Niedersachsen
Böser Wolf trifft tapfere Frau mit Hund: Alle drei überleben

Eine Frau führt ihren Hund in der Nähe von Soltau aus und trifft auf einen Wolf. Sie hat die Nerven, die minutenlange Begegnung zu filmen. Seitdem herrscht in den Medien Deutschlands Wolfsalarm.

Wolf trifft Mensch Groß machen, schreien, Hände klatschen (YouTube)

„Geh weg, hau ab“, sie schreit es immer wieder – anfangs nur laut, dann mit überschlagender Stimme. Der Hund bellt dazu. Der Wolf hingegen scheint eher verwirrt von dem Theater zu sein, das sich ihm zeigt. Mal nähert er sich neugierig, mal geht er auf Abstand. Nach gut zwei Minuten trollt er sich.

Seitdem das Video im Netz und die Echtheit amtlich bestätigt ist, gehen im Netz und in den Medien die Wogen hoch. „Wolf geschützt, Mensch egal?“, fragt das Bauernportal „Agrar heute“. Die Morgenpost leitet ihren Bericht mit den Worten „Erschreckendes Video“ ein. Der Berliner Kurier spricht „Lebensgefahr“ und „dramatischen Szenen“. Netzautoren aus der Region Soltau erzählen, dass Jogger ihre Strecken in die Stadt verlegt hätten.

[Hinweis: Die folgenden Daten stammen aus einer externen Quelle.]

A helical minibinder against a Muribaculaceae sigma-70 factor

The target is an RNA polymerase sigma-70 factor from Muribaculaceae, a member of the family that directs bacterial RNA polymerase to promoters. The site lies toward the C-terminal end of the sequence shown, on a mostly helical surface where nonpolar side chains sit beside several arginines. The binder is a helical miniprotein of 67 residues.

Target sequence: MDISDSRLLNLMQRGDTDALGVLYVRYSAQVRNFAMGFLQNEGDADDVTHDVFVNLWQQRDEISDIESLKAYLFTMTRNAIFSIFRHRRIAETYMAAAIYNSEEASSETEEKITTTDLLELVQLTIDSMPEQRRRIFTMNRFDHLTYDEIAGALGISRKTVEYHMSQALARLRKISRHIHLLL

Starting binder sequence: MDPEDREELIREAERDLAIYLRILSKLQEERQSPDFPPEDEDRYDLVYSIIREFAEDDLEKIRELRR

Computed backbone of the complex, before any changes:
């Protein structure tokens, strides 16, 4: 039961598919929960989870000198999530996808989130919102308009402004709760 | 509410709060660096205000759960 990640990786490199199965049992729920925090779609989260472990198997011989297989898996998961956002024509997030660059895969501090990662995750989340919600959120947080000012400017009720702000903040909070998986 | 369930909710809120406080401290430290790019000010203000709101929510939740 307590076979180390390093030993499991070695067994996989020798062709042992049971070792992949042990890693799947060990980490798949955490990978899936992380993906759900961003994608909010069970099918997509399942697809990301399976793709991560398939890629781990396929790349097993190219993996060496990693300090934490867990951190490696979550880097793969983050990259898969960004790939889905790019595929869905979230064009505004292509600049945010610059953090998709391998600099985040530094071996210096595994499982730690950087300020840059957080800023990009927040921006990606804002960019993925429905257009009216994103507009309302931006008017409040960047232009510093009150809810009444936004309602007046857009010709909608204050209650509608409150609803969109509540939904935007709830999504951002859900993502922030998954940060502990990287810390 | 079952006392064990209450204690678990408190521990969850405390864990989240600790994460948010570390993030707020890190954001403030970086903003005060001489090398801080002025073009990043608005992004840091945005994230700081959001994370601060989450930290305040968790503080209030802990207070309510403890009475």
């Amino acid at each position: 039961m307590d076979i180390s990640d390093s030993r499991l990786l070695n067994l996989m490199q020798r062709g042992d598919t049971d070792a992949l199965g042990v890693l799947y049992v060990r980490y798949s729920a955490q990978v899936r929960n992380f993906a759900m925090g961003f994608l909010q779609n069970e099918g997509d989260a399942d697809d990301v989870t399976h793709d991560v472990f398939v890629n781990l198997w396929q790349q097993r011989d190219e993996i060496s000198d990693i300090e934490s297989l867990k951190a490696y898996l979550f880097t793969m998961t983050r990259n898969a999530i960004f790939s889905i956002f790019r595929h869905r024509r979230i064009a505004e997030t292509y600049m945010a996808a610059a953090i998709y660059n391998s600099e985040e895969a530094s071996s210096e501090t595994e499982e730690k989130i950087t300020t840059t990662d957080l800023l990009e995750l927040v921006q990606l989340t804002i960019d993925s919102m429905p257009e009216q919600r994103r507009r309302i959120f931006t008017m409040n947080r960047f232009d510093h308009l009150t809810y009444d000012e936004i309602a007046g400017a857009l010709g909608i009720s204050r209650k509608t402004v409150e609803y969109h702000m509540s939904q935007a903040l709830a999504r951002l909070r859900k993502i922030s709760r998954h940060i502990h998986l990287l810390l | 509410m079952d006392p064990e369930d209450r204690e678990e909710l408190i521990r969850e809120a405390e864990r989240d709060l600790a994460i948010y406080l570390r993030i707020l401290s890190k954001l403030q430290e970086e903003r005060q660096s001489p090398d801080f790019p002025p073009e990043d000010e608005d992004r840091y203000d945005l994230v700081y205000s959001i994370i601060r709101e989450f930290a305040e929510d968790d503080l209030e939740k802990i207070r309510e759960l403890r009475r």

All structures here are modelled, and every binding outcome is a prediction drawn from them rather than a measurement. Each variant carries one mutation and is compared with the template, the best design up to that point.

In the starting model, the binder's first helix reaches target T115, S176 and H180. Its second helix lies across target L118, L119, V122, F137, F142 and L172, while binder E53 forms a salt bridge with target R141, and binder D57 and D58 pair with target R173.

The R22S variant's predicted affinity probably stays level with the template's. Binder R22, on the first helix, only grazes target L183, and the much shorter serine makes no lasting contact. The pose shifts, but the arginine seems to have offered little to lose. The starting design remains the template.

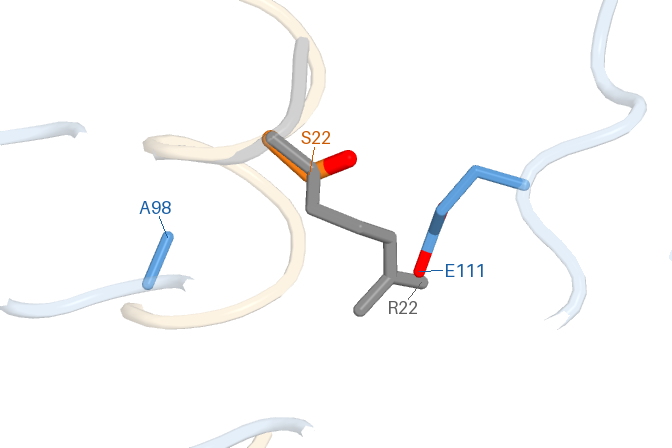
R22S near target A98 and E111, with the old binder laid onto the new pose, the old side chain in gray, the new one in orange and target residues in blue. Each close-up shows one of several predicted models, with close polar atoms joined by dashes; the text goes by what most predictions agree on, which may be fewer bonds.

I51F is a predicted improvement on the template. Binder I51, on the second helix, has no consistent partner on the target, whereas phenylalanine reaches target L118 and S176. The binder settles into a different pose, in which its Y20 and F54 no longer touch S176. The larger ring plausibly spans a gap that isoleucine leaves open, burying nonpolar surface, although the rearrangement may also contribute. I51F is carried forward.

Nach Ansicht von Wolfsexperten handelte es sich um einen jungen Wolf. Dies erkläre auch die Neugier und die mangelnde Angst vor dem Kontakt mit dem Menschen. Wirkliche Gefahr habe zu keinem Moment geherrscht. Dennoch wollte Niedersachsens Umweltminister Olaf Lies (SPD) keine Entwarnung geben: „Das ist kein Kuscheltier.“

Jungwölfe ohne Scheu

Den Empfehlungen des Naturschutzbundes Nabu und des Bundesministeriums für Umwelt (BMU) zufolge hat sich die Hundehalterin bei Soltau richtig verhalten. „Wenn der Wolf sich nicht zurückzieht, sprechen Sie laut oder klatschen in die Hände“, heißt es auf der Homepage des BMU. In dem Ratgeber wird das mögliche Verhalten von Jungwölfen bei Begegnungen mit Mensch und Hund genau so beschrieben, wie es im Video zu sehen ist: Das Interesse des jungen, unerfahrenen Wolf an Mensch und Hund ist mal größer, mal kleiner als seine Angst.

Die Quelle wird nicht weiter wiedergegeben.